TASK TO CARRY OUT
Print out each record below, unaltered and complete, without its images.

DATA UNDER STUDY
[Start of section]
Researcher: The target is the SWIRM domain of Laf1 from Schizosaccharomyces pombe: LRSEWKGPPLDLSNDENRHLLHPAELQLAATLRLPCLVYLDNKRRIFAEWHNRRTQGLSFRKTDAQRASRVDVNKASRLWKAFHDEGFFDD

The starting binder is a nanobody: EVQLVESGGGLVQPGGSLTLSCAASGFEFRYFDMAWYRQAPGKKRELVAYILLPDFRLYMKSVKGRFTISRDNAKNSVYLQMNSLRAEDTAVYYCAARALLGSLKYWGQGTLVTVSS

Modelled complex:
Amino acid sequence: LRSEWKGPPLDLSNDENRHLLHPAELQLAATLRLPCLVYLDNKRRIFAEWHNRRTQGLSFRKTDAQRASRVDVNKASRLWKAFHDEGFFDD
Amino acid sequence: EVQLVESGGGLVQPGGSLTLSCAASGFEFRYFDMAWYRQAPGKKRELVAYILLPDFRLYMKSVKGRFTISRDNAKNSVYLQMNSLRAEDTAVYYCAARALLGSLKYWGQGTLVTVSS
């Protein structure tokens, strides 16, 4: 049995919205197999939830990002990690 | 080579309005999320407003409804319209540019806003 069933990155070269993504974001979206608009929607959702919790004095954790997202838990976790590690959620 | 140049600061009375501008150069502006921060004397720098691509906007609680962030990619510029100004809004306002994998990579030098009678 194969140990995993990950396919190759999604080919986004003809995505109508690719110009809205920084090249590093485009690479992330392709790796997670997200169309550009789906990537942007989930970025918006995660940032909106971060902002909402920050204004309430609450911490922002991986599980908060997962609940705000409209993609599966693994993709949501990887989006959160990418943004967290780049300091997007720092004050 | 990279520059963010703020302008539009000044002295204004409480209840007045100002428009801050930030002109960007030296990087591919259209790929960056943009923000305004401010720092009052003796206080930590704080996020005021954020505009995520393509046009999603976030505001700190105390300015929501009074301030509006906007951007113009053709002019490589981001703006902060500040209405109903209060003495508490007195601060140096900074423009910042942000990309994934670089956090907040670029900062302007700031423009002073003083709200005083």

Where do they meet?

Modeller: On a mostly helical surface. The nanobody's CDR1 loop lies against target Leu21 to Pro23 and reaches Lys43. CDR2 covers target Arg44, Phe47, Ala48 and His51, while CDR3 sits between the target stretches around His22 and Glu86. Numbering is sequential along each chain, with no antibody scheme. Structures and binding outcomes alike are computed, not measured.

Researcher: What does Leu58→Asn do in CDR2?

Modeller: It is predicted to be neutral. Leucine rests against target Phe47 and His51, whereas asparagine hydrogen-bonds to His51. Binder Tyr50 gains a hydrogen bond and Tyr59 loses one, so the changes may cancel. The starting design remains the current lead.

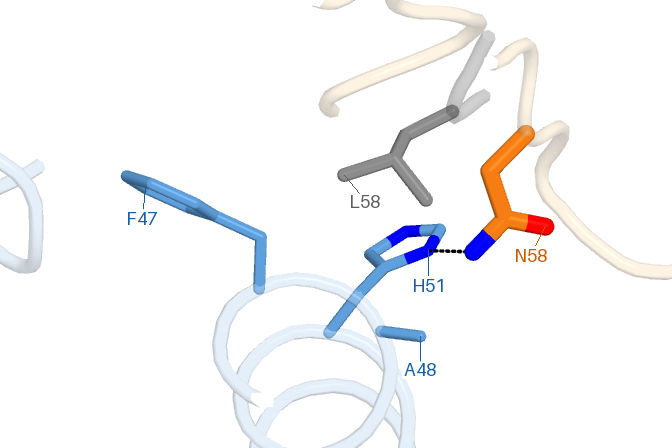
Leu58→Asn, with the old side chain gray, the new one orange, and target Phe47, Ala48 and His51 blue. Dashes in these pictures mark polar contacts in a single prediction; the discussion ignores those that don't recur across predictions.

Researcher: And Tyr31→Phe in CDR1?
[End of section]
REPLY TO THE EXERCISE
Researcher: The target is the SWIRM domain of Laf1 from Schizosaccharomyces pombe: LRSEWKGPPLDLSNDENRHLLHPAELQLAATLRLPCLVYLDNKRRIFAEWHNRRTQGLSFRKTDAQRASRVDVNKASRLWKAFHDEGFFDD

The starting binder is a nanobody: EVQLVESGGGLVQPGGSLTLSCAASGFEFRYFDMAWYRQAPGKKRELVAYILLPDFRLYMKSVKGRFTISRDNAKNSVYLQMNSLRAEDTAVYYCAARALLGSLKYWGQGTLVTVSS

Modelled complex:
Amino acid sequence: LRSEWKGPPLDLSNDENRHLLHPAELQLAATLRLPCLVYLDNKRRIFAEWHNRRTQGLSFRKTDAQRASRVDVNKASRLWKAFHDEGFFDD
Amino acid sequence: EVQLVESGGGLVQPGGSLTLSCAASGFEFRYFDMAWYRQAPGKKRELVAYILLPDFRLYMKSVKGRFTISRDNAKNSVYLQMNSLRAEDTAVYYCAARALLGSLKYWGQGTLVTVSS
């Protein structure tokens, strides 16, 4: 049995919205197999939830990002990690 | 080579309005999320407003409804319209540019806003 069933990155070269993504974001979206608009929607959702919790004095954790997202838990976790590690959620 | 140049600061009375501008150069502006921060004397720098691509906007609680962030990619510029100004809004306002994998990579030098009678 194969140990995993990950396919190759999604080919986004003809995505109508690719110009809205920084090249590093485009690479992330392709790796997670997200169309550009789906990537942007989930970025918006995660940032909106971060902002909402920050204004309430609450911490922002991986599980908060997962609940705000409209993609599966693994993709949501990887989006959160990418943004967290780049300091997007720092004050 | 990279520059963010703020302008539009000044002295204004409480209840007045100002428009801050930030002109960007030296990087591919259209790929960056943009923000305004401010720092009052003796206080930590704080996020005021954020505009995520393509046009999603976030505001700190105390300015929501009074301030509006906007951007113009053709002019490589981001703006902060500040209405109903209060003495508490007195601060140096900074423009910042942000990309994934670089956090907040670029900062302007700031423009002073003083709200005083």

Where do they meet?

Modeller: On a mostly helical surface. The nanobody's CDR1 loop lies against target Leu21 to Pro23 and reaches Lys43. CDR2 covers target Arg44, Phe47, Ala48 and His51, while CDR3 sits between the target stretches around His22 and Glu86. Numbering is sequential along each chain, with no antibody scheme. Structures and binding outcomes alike are computed, not measured.

Researcher: What does Leu58→Asn do in CDR2?

Modeller: It is predicted to be neutral. Leucine rests against target Phe47 and His51, whereas asparagine hydrogen-bonds to His51. Binder Tyr50 gains a hydrogen bond and Tyr59 loses one, so the changes may cancel. The starting design remains the current lead.

Leu58→Asn, with the old side chain gray, the new one orange, and target Phe47, Ala48 and His51 blue. Dashes in these pictures mark polar contacts in a single prediction; the discussion ignores those that don't recur across predictions.

Researcher: And Tyr31→Phe in CDR1?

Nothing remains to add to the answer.